## EXERCISE PROMPT
Start with the first line of the data and end with the line that holds "structure tokens, strides"; write out each one exactly.
★ ★ ★ ★
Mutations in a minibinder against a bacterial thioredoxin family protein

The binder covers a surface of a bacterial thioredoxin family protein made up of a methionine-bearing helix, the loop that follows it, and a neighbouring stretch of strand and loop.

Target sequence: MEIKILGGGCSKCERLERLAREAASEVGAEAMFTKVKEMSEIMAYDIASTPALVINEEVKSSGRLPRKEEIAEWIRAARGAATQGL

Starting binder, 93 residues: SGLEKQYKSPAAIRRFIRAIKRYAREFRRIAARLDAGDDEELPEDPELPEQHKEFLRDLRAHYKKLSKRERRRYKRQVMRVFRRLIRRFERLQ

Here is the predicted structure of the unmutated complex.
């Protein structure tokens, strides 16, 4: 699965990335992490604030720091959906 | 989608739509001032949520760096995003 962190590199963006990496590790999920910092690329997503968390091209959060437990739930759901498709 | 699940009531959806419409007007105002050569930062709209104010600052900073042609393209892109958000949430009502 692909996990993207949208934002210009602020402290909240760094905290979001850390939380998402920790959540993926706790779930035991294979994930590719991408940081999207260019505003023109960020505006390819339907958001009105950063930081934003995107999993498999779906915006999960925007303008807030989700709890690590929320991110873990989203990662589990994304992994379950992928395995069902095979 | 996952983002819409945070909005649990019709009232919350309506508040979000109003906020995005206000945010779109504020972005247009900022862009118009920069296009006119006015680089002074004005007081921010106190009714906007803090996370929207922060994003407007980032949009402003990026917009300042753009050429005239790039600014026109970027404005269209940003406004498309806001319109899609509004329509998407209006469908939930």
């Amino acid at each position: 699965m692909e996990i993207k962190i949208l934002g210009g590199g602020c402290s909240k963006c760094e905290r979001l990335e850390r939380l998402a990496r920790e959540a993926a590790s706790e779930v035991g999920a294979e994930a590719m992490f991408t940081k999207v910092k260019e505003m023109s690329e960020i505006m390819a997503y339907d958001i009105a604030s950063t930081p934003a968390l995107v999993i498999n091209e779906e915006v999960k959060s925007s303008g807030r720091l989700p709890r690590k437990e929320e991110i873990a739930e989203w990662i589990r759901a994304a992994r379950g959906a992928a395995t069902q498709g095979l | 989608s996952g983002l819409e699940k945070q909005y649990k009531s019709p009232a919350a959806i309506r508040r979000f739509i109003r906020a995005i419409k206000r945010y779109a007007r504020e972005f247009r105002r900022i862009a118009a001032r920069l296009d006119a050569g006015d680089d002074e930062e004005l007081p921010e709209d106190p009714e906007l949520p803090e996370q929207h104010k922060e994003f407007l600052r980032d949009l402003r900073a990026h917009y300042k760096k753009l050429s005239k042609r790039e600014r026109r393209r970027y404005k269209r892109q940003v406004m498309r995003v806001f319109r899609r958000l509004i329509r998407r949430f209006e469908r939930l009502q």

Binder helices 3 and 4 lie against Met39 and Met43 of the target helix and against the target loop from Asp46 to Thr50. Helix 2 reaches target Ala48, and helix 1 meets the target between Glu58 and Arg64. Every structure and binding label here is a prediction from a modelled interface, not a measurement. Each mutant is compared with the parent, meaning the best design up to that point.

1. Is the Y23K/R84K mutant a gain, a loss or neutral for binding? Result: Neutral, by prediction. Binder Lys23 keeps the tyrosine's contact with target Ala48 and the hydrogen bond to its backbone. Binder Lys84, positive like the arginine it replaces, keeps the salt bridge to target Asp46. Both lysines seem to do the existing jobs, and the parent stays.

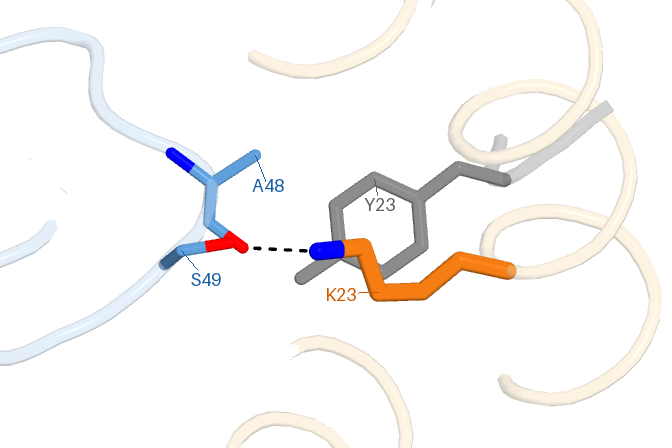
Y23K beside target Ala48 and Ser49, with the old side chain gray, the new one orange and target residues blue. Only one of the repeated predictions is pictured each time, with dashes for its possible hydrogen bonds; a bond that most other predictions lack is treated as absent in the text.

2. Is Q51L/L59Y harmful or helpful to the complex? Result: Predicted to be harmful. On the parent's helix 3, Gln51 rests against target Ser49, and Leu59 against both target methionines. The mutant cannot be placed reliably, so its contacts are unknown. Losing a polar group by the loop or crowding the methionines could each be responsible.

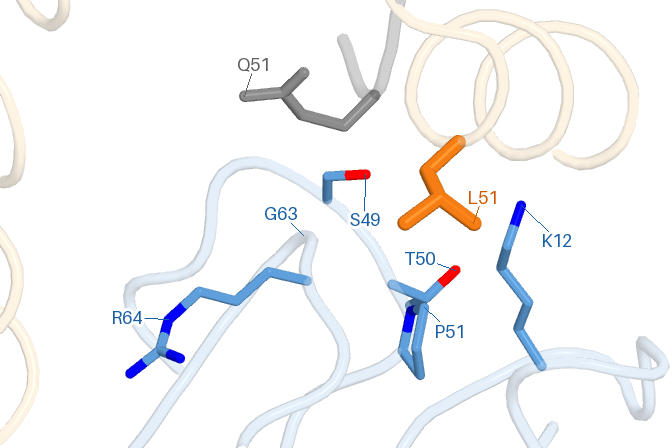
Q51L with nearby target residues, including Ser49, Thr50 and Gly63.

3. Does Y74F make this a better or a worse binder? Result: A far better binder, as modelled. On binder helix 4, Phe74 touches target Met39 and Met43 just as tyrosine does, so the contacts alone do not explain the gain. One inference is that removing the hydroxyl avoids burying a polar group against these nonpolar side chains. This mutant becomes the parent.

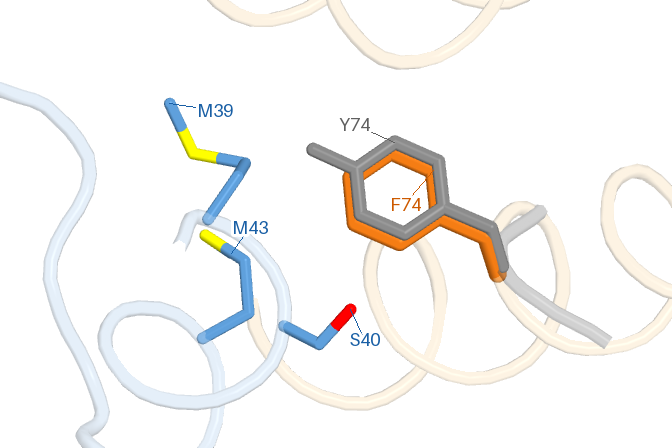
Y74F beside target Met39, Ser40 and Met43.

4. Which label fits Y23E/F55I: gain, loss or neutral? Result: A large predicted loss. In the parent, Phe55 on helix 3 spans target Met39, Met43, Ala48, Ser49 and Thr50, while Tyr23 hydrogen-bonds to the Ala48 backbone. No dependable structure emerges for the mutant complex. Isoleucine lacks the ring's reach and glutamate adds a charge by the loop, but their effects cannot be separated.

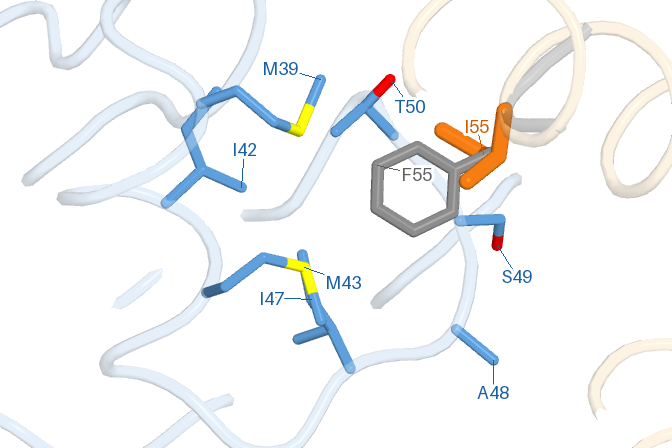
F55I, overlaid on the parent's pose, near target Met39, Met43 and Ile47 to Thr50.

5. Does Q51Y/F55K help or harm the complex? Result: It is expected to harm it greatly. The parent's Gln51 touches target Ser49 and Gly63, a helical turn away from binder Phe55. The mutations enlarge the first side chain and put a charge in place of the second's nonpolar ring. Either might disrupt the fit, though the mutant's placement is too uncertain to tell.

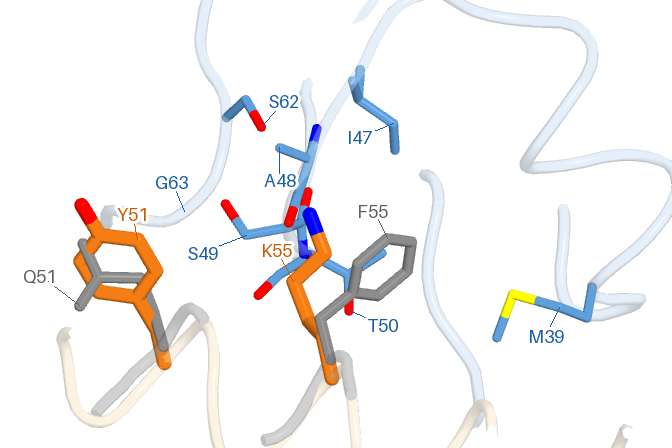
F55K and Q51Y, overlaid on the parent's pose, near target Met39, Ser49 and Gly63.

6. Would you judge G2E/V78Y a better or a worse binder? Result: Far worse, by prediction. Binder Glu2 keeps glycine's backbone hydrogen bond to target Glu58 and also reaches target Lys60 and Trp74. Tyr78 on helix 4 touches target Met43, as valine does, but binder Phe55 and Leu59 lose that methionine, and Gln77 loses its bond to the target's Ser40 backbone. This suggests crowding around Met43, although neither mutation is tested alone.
★ ★ ★ ★
## ANSWER TO THE PROBLEM
Mutations in a minibinder against a bacterial thioredoxin family protein

The binder covers a surface of a bacterial thioredoxin family protein made up of a methionine-bearing helix, the loop that follows it, and a neighbouring stretch of strand and loop.

Target sequence: MEIKILGGGCSKCERLERLAREAASEVGAEAMFTKVKEMSEIMAYDIASTPALVINEEVKSSGRLPRKEEIAEWIRAARGAATQGL

Starting binder, 93 residues: SGLEKQYKSPAAIRRFIRAIKRYAREFRRIAARLDAGDDEELPEDPELPEQHKEFLRDLRAHYKKLSKRERRRYKRQVMRVFRRLIRRFERLQ

Here is the predicted structure of the unmutated complex.
């Protein structure tokens, strides 16, 4: 699965990335992490604030720091959906 | 989608739509001032949520760096995003 962190590199963006990496590790999920910092690329997503968390091209959060437990739930759901498709 | 699940009531959806419409007007105002050569930062709209104010600052900073042609393209892109958000949430009502 692909996990993207949208934002210009602020402290909240760094905290979001850390939380998402920790959540993926706790779930035991294979994930590719991408940081999207260019505003023109960020505006390819339907958001009105950063930081934003995107999993498999779906915006999960925007303008807030989700709890690590929320991110873990989203990662589990994304992994379950992928395995069902095979 | 996952983002819409945070909005649990019709009232919350309506508040979000109003906020995005206000945010779109504020972005247009900022862009118009920069296009006119006015680089002074004005007081921010106190009714906007803090996370929207922060994003407007980032949009402003990026917009300042753009050429005239790039600014026109970027404005269209940003406004498309806001319109899609509004329509998407209006469908939930």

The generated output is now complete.